Wenn Spaniens Demokratie am Zustand der Vergangenheitsbewältigung des Landes gemessen würde, gäbe es miserable Noten. Zwar nicht mehr ganz so schlechte wie noch vor zehn Jahren, aber in der Gesellschaft besteht weiterhin kaum Konsens über den Umgang mit dem Erbe von Bürgerkrieg (1936-1939) und Franco-Diktatur (1939-1975). Immerhin gibt es seit Ende 2007 das Gesetz zur Erinnerung, das die Franco-Opfer zumindest moralisch rehabilitiert und die Entfernung von Symbolen der Diktatur aus dem öffentlichen Raum empfiehlt.

Doch von einer umfassenden Aufklärung der politischen Morde an zehntausenden Republikanern während des Bürgerkriegs und des Franco-Regimes ist man weiterhin weit entfernt. Der sensationelle Vorstoß von Untersuchungsrichter Baltasar Garzón im vergangenen Jahr, der die Gräueltaten im Bürgerkrieg als Verbrechen gegen die Menschlichkeit einstufte und untersuchen wollte, wurde umgehend gestoppt.

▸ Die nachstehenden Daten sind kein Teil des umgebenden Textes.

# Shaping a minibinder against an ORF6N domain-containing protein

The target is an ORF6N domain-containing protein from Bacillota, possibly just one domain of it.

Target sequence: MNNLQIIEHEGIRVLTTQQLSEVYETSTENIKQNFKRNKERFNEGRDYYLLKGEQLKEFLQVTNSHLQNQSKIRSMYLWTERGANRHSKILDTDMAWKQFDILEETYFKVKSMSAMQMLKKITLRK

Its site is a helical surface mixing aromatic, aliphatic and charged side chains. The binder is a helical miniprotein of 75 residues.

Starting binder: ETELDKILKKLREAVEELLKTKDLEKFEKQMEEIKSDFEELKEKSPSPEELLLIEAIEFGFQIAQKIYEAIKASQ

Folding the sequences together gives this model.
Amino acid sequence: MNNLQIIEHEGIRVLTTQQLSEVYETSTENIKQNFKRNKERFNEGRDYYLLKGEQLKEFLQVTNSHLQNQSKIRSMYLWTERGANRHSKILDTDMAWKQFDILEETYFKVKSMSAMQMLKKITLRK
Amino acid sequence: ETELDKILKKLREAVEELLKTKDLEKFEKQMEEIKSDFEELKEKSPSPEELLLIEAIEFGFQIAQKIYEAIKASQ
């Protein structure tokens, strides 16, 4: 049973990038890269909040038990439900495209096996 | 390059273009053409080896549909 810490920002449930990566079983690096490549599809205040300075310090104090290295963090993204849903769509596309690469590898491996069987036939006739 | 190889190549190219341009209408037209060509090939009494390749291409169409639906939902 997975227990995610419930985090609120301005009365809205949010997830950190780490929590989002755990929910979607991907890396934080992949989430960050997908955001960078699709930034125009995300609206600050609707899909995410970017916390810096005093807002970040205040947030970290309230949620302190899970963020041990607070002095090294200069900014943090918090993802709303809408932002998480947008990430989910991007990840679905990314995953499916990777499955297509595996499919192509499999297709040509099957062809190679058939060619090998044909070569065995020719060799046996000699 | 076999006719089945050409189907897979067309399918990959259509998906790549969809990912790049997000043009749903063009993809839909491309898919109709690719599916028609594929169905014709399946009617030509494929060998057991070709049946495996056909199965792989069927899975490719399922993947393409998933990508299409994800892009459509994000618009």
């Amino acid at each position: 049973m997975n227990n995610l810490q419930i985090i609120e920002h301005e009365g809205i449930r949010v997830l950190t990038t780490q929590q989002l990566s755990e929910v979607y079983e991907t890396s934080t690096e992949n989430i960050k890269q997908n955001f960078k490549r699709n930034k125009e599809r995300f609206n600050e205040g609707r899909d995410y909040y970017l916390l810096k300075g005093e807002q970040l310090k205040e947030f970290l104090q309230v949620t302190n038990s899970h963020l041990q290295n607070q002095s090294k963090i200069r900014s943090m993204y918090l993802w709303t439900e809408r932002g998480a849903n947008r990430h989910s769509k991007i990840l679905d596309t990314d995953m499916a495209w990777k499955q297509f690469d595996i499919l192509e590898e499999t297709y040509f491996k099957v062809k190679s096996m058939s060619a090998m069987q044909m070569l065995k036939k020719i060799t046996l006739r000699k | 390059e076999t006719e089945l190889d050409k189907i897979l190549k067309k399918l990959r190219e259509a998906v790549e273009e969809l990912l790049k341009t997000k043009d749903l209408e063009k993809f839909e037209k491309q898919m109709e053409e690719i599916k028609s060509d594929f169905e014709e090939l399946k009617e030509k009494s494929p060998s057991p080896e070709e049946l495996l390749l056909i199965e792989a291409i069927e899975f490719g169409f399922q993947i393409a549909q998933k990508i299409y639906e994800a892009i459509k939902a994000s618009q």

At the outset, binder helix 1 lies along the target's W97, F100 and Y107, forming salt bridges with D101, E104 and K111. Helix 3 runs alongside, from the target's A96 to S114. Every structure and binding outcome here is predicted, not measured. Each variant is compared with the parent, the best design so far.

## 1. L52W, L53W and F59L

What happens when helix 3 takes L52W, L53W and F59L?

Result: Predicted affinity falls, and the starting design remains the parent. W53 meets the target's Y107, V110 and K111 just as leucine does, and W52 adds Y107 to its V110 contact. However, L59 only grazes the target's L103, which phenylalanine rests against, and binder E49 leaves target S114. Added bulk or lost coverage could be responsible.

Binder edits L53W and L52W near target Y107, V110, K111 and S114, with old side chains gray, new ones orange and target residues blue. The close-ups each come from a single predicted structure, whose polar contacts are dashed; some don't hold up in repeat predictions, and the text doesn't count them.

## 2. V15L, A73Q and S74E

Stattdessen bleibt die Mehrzahl der Leichen von Republikanern in anonymen Massengräbern verscharrt, und die Angehörigen wissen oft bis heute nicht, wer für ihren Tod verantwortlich ist. Man stelle sich vor, im heutigen Deutschland würde einem von einem DDR-Grenzsoldaten erschossenen ­Mauertoten eine würdige Bestattung verweigert. Und es steht zu befürchten, dass die politische Rechte in Spanien auch in Zukunft versuchen wird, eine umfassende Beschäftigung mit den Franco-Verbrechen zu verhindern: keine Aufklärung und Verurteilung von Morden und Folter, keine Gedenkstätten, keine Museen, keine Einigung in der Deutung der dunklen Geschichte.

Gerade deswegen sind die seit der Jahrtausendwende entstandenen Initiativen, die sich für die Öffnung der Massengräber einsetzen, so wichtig. Sie bemühen sich um die Aufarbeitung einer Vergangenheit, zu der in einer Demokratie auch Regierung und Justiz eindeutig Stellung beziehen sollten.